Ein Beispiel für eine gelungene Umsetzung der Ideen von Open Data und Digitaler Agenda liefert aus Sicht des VDW das Bundeskartellamt. Es hat 2013 die Markttransparenzstelle für Kraftstoffpreise eingerichtet. Diese sammelt die aktuellen Kraftstoffpreise und stellt sie in einem einheitlichen Datenformat als Open Data unter einer Creative Commons-Lizenz zur Verfügung.

“Hier macht es der Gesetzgeber so, wie er es mit der Digitalen Agenda auch beabsichtigt hat”, stellt Dr.

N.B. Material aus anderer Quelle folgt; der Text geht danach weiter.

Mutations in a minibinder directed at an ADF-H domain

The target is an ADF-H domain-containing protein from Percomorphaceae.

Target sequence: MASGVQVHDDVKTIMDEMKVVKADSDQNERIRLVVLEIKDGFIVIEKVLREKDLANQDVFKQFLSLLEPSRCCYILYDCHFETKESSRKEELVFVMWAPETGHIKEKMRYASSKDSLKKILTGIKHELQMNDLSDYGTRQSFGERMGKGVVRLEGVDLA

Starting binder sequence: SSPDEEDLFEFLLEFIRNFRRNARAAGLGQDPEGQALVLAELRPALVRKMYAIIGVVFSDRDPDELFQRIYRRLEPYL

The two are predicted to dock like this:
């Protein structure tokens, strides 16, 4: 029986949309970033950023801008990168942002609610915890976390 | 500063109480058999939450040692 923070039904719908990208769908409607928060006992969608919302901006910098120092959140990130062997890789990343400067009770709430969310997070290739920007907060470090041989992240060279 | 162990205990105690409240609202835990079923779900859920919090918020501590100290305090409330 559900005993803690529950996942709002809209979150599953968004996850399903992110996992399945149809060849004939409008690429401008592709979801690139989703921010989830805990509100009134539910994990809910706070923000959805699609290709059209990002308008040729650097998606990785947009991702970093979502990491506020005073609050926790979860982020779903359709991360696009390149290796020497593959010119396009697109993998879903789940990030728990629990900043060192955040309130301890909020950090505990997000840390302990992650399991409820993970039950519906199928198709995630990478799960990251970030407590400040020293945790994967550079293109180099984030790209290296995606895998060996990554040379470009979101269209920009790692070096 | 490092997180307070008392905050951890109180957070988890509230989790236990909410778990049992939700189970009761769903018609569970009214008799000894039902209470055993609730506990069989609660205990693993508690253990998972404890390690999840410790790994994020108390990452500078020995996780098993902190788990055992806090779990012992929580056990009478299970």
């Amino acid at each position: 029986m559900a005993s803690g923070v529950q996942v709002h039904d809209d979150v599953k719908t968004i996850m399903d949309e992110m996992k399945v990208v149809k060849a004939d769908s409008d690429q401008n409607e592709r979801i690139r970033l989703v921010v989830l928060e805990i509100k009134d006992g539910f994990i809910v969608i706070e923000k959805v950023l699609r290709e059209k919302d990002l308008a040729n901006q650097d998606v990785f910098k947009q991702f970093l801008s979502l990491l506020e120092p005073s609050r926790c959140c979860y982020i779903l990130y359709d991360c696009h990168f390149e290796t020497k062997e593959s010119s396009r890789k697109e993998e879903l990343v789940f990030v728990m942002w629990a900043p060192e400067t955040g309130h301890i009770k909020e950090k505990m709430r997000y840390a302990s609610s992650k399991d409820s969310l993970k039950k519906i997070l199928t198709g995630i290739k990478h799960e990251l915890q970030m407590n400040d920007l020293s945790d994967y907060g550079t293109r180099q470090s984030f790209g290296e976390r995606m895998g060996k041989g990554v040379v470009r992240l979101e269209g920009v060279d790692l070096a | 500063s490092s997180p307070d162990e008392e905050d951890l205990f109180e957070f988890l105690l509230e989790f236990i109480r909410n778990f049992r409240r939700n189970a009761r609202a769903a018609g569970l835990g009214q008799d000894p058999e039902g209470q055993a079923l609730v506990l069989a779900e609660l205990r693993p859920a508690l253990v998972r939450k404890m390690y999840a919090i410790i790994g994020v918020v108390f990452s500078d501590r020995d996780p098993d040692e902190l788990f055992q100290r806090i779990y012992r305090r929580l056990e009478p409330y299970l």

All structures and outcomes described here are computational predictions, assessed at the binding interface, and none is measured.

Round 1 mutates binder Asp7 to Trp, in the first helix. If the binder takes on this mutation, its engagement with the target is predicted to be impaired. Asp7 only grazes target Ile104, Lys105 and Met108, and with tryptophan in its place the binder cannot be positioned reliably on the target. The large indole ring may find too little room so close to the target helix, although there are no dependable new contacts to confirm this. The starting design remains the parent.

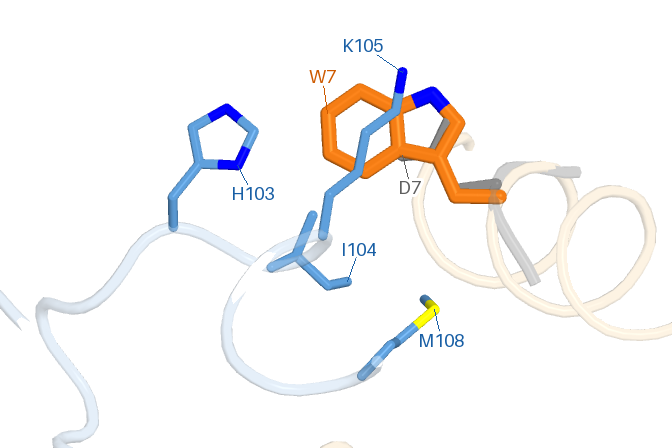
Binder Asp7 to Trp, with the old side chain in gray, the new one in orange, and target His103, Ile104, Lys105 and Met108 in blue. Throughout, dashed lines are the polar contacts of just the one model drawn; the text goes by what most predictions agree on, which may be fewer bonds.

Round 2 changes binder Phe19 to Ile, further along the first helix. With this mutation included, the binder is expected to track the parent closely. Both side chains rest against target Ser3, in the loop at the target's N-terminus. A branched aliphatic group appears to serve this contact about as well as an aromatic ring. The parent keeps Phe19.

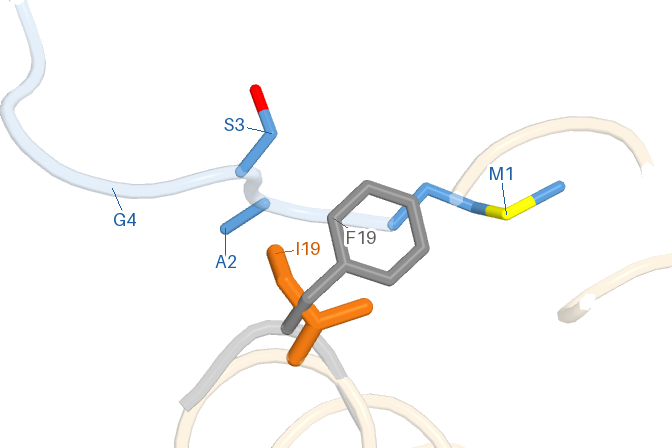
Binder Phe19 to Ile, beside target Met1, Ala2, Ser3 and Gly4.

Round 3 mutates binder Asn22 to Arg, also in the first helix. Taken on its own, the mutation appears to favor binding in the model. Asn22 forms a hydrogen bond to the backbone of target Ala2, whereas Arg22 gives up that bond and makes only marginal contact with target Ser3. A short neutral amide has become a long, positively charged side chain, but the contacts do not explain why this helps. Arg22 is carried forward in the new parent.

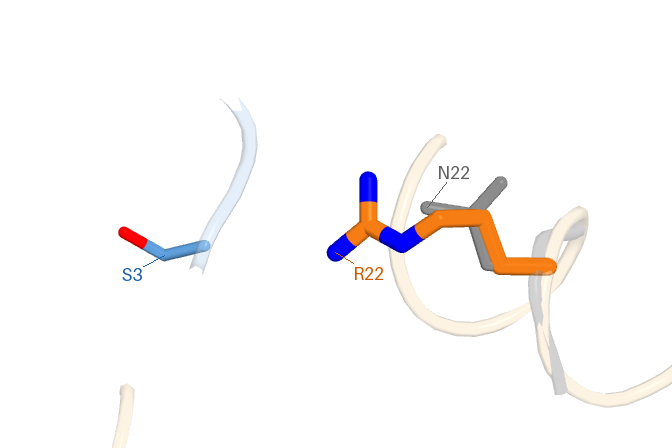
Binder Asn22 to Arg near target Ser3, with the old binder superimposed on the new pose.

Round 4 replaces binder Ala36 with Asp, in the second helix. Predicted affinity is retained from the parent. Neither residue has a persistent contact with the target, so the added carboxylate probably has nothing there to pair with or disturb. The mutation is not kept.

Joachim Klaßen, Vorstand im VDW und Inhaber der WetterOnline GmbH fest. “Die Behörde, hier das Bundeskartellamt, sammelt Daten und stellt diese nachfolgend unmittelbar zur weiteren Nutzung zur Verfügung. Mit der weiteren Nutzung werden aus den Daten innovative Dienstleistungen, zum Beispiel Tankstellen-Apps. Anders als im vorliegenden Entwurf des DWD-Gesetzes wird hier aber nicht die datenhaltende Stelle selbst ermächtigt, diese Dienstleistungen aus Steuermitteln und entgeltfrei zu erbringen. Diese beispielhafte Umsetzung der Digitalen Agenda muss für Wetter-Dienstleistungen ebenso gelten.”

Wortlaut des Beschlusses des Bundesrates vom 10. März 2017: (http://ots.de/IBKjK)

1. Zum Gesetzentwurf allgemein

a) Der Bundesrat erkennt die Zielsetzung des Gesetzentwurfs an, den Zugang zu und die Nutzung von meteorologischen Daten für die Bürgerinnen und Bürger, Verwaltung und Wirtschaft zu vereinfachen, um den Mehrwert aus der Nutzung der Daten durch den privatwirtschaftlichen Sektor zu vergrößern und um verbesserte Möglichkeiten der Weiterverwendung der Daten für privatwirtschaftliche Nutzer jeglicher Art und insbesondere Start-up-Unternehmen zu schaffen.

b) Der Bundesrat bittet, im weiteren Gesetzgebungsverfahren “die Bereitstellung von Geodaten und Geodatendiensten” in § 6 Absatz 2a Nummer 3 DWDG-E zu präzisieren. In der derzeitigen Fassung bleibt unklar, welche Daten der DWD in das so genannte Geoportal einstellen muss und wann er dies tun muss. Im Geoportal sind bereits heute Daten des DWD verfügbar, jedoch überwiegend ältere Daten. Die Wetter-Dienstleistungsunternehmen benötigen jedoch aktuellste Mess- und Radardaten, um diese für ihre Anwendungen nutzen zu können.

2. Zu Artikel 1 Nummer 3 (§ 6 Absatz 2a Nummer 2 DWD-Gesetz)

Der Bundesrat bittet im Laufe des weiteren Gesetzgebungsverfahrens die Vereinbarkeit des § 6 Absatz 2a Nummer 2 DWDG-E mit dem europäischen Wettbewerbsrecht und den Grundsätzen der Niederlassungs- und Dienstleistungsfreiheit des Binnenmarktes sorgfältig zu prüfen.

Begründung:

Die in § 6 Absatz 2a Nummer 2 DWDG-E enthaltene faktische Ermächtigung des steuerfinanzierten Deutschen Wetterdienstes, meteorologische und klimatologische Dienstleistungen entgeltfrei dem Endverbraucher zur Verfügung stellen zu können, begegnet erheblichen wettbewerbsrechtlichen Bedenken im Hinblick auf die Vereinbarkeit mit Europäischem Wettbewerbsrecht und den Grundfreiheiten der Niederlassungs- und Dienstleistungsfreiheit. Hierbei ist zu berücksichtigen, dass nach ständiger Rechtsprechung des EuGH europäisches Wettbewerbsrecht Anwendungsvorrang vor nationaler Gesetzgebung genießt.

Die unentgeltliche Abgabe von Leistungen des steuerfinanzierten Deutschen Wetterdienstes stellt eine Behinderung etablierter privatwirtschaftlicher Anbieter dar und errichtet für den Markteintritt neuer Anbieter oder neuer Angebote Marktzutrittsschranken. Wetterdienstleistungen für Endverbraucher, so zum Beispiel auch Reisewetterberichte, werden auf Grund des zahlreichen Reise- und Ausflugverkehrs über Grenzen hinweg auch grenzüberschreitend erbracht. Daraus ergibt sich eindeutig eine Binnenmarktrelevanz.